Classement en 3 catégories

1. « Seniors » (50-65 ans)

2. « Age intermédiaire » (35-50 ans)

3. « Jeunes » (25-35 ans)

Type de voyage

1. « Seniors » - 3 options :

a) déplacement en chef de tribu (avec enfants et petits enfants)

b) escapade extraconjugale (avec une femme plus jeune)

c) découverte initiatique

2. « Age intermédiaire » :

-   tourisme de famille (un couple + un ou deux adolescents), « entre mythe et réalité »

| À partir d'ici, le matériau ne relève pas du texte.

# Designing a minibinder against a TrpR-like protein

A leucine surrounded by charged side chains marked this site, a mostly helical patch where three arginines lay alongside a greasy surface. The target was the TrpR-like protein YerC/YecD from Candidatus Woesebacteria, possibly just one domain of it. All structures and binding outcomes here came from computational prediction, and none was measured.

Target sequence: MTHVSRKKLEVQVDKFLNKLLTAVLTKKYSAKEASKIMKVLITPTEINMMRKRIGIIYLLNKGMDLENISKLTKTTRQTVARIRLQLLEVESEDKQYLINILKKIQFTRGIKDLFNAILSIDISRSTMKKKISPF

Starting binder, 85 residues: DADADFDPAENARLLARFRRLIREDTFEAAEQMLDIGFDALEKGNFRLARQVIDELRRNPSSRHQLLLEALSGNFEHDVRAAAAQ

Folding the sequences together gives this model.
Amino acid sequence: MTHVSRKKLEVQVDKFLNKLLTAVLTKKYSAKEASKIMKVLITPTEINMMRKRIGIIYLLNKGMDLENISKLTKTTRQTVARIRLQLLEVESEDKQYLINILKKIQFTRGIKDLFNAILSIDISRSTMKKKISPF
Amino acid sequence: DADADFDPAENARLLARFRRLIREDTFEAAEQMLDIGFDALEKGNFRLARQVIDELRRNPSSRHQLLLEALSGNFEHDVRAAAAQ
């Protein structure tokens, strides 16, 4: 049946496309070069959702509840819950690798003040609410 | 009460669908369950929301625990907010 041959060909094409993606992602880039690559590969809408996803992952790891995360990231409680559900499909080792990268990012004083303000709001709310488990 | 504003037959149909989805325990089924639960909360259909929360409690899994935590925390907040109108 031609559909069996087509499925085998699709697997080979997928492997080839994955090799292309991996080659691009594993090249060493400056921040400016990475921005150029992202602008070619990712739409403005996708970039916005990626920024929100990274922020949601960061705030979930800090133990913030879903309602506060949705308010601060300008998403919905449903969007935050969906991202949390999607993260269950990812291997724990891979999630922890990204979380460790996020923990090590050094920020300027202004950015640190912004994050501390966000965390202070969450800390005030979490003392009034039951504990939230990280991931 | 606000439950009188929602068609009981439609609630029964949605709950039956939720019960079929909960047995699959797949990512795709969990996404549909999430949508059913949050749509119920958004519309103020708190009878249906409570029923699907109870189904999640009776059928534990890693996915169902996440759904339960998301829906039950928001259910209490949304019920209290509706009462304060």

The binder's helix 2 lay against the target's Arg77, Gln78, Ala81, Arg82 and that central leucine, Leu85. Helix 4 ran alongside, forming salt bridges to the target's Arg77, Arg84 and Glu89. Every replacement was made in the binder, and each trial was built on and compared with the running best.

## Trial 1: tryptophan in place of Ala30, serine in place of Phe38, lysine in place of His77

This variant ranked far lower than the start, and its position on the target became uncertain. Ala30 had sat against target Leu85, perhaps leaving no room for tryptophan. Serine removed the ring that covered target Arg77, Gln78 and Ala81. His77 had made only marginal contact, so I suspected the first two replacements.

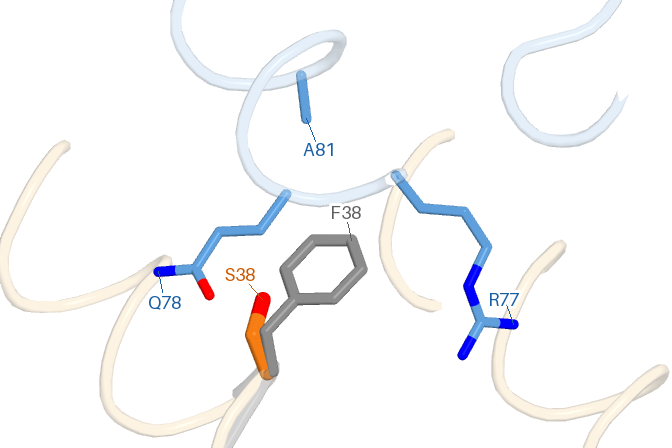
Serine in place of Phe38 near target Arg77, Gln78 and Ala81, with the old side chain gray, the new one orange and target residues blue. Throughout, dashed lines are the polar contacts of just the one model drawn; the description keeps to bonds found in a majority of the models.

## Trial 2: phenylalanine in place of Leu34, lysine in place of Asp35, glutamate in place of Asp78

3. «  Jeunes » - 2 options :

a) voyage d’agrément

b) esquisse d’un voyage d’affaires (avec un visa touristique) dans un but –

souvent proclamé, rarement réalisé - de « prospecter le marché français »

Composition socio-professionnelle

I. « Seniors » sont divisés en 2 sous-catégories :

  • « Nouveaux riches »

  • « Nouveaux pauvres »

a) «Seniors - Nouveaux riches » incluent :

  • Ex-apparatchiks de la nomenklatura reconvertis au sein de grands groupes industriels (Loukoil, Gazprom, Sourgoutneft, Interros) - 60% de l’ensemble des « seniors »

  • « Loups solitaires » de l’ex-nomenklatura, ayant monnayé leur carnet d’adresses pour monter leur propre fond de commerce, en marge de l’Etat -10%,  

  • Responsables politiques (maires, députés), ayant des accointances dans le privé –  5% ;

b) « Seniors - Nouveaux pauvres » sont composés de parents/grands-parents de jeunes « nouveaux riches » (cf cat.3) -  25%.

Leur voyage est pris en charge par leurs enfants. Ceux-ci y voient une reconnaissance de leur dette à l’égard des générations précédentes, privées de déplacements au-delà du « rideau de fer » pendant la « guerre froide ».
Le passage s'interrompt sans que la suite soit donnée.